A proper accounting system will make all the difference when it comes to ecommerce bookkeeping and accounting. Ensuring all financial records are maintained in good order will only help you as the business grows.
Ecommerce accounting vs bookkeeping: What’s the difference?
First things first—let’s start with a quick discussion of the differences between accounting and bookkeeping so you get off on the right foot.

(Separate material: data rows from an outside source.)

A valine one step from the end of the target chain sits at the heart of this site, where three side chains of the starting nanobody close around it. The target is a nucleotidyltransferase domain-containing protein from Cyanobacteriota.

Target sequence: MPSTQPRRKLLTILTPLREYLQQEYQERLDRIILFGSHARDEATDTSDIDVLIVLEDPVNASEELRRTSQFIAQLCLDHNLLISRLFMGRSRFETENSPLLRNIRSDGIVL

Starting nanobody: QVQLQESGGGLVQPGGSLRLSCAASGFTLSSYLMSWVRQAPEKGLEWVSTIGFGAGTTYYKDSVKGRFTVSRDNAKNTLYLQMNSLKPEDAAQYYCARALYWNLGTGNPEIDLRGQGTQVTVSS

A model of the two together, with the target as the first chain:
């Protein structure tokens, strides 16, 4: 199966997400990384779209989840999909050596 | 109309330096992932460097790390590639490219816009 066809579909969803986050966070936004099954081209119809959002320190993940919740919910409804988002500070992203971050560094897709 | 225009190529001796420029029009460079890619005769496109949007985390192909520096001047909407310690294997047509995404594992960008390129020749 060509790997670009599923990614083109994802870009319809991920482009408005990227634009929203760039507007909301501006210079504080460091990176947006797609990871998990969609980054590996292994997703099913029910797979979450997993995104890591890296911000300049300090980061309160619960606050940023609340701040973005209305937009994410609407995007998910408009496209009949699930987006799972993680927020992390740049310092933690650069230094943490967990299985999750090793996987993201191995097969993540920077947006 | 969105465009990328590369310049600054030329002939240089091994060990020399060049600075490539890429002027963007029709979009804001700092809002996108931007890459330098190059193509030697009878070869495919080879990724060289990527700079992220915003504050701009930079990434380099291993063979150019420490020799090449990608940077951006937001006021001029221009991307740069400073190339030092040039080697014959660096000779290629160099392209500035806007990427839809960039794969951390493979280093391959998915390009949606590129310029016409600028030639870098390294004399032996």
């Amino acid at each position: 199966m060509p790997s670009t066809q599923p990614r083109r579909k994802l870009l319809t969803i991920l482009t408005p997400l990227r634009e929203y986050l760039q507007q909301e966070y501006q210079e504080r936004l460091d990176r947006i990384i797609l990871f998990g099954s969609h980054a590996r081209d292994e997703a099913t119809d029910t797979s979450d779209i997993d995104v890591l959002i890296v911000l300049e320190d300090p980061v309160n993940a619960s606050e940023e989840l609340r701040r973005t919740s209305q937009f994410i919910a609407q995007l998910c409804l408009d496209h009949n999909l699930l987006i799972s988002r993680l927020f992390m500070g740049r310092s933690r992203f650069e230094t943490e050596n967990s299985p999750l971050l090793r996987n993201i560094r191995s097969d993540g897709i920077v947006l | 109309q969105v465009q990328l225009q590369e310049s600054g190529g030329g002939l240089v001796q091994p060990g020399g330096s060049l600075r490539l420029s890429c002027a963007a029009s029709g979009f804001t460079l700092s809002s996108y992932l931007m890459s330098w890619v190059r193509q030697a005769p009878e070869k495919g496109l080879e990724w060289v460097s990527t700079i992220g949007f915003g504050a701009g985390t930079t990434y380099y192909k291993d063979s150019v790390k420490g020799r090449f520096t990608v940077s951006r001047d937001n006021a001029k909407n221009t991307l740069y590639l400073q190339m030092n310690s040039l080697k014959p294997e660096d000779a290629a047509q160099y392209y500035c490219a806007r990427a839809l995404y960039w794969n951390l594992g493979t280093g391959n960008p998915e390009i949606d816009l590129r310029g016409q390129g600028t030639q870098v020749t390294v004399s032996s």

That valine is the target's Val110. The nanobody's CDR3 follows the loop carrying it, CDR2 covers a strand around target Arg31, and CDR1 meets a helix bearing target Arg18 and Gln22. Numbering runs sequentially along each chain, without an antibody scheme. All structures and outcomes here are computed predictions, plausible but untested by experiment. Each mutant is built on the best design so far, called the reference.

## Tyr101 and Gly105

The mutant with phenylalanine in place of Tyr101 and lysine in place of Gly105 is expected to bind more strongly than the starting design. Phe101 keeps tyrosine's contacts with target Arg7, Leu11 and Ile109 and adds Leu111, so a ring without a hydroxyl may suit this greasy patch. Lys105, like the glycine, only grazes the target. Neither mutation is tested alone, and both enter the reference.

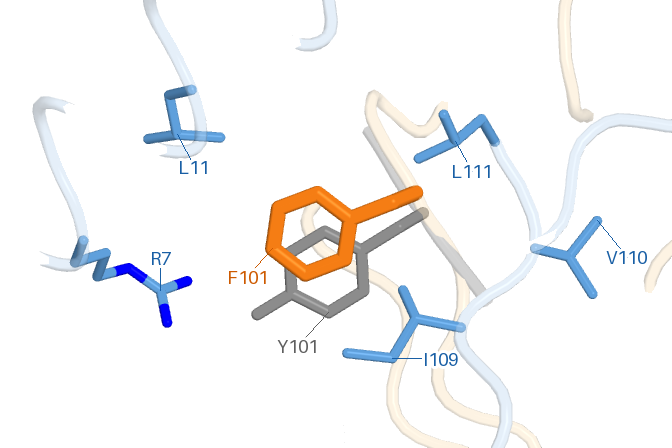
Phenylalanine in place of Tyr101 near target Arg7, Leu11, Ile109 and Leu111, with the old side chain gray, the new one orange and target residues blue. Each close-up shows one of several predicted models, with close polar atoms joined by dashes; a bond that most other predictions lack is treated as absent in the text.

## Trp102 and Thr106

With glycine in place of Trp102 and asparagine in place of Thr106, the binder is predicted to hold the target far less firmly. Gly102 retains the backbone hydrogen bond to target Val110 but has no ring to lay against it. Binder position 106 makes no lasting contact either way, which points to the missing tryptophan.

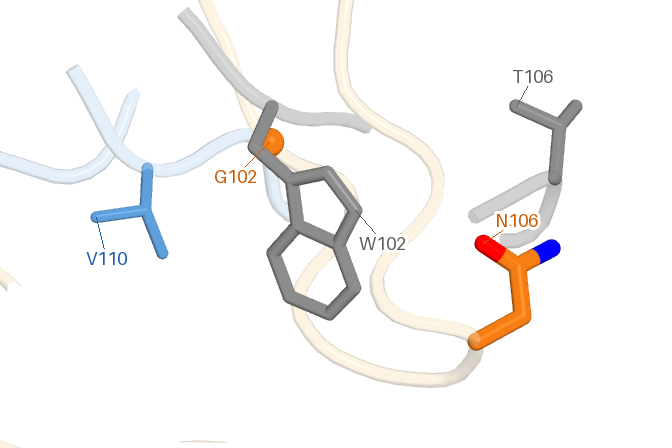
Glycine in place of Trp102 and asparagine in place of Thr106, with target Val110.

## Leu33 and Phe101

Bookkeeping is the most basic form of accounting which includes a record of all transactions and financial documents. In essence, it’s just organization on a financial scale. Bookkeeping tasks include the following:
- Categorizing transactions
- Reconciliation of accounts
- Balance sheet preparation
- Accounts payable management
- Accounts receivable management
Accounting, on the other hand, focuses on steps required to analyze all of the financial information recorded by the bookkeeper to help build various financial reports, advanced financial models, and forecasts. Some of the main tasks include:
- Preparing adjusted entries
- Tax planning and audits
- Financial forecasting
- Risk analysis
- Financial information audits
- Preparing financial statements and reports
What are the types of accounting for ecommerce businesses?
A systematic approach is a key to good accounting. Your ecommerce business has two popular options to choose from cash basis accounting and accrual accounting.
Cash basis accounting
Within cash basis accounting, as the name implies, a new transaction is notated every time cash lands in the business bank account or leaves it in the form of an expense.
For small business owners, this is a great starter option. Cash basis accounting is simple, easy to maintain, and reports on all cash flow as necessary. As an added bonus, when using this type of accounting method, when it comes time to pay taxes at the end of the year, you won’t end up paying tax on funds the business hasn’t received, thus lowering your tax bill.
Unlike the cash basis method, accrual accounting has you record each sale and expense the instant it takes place, whether or not money changed hands (or banks).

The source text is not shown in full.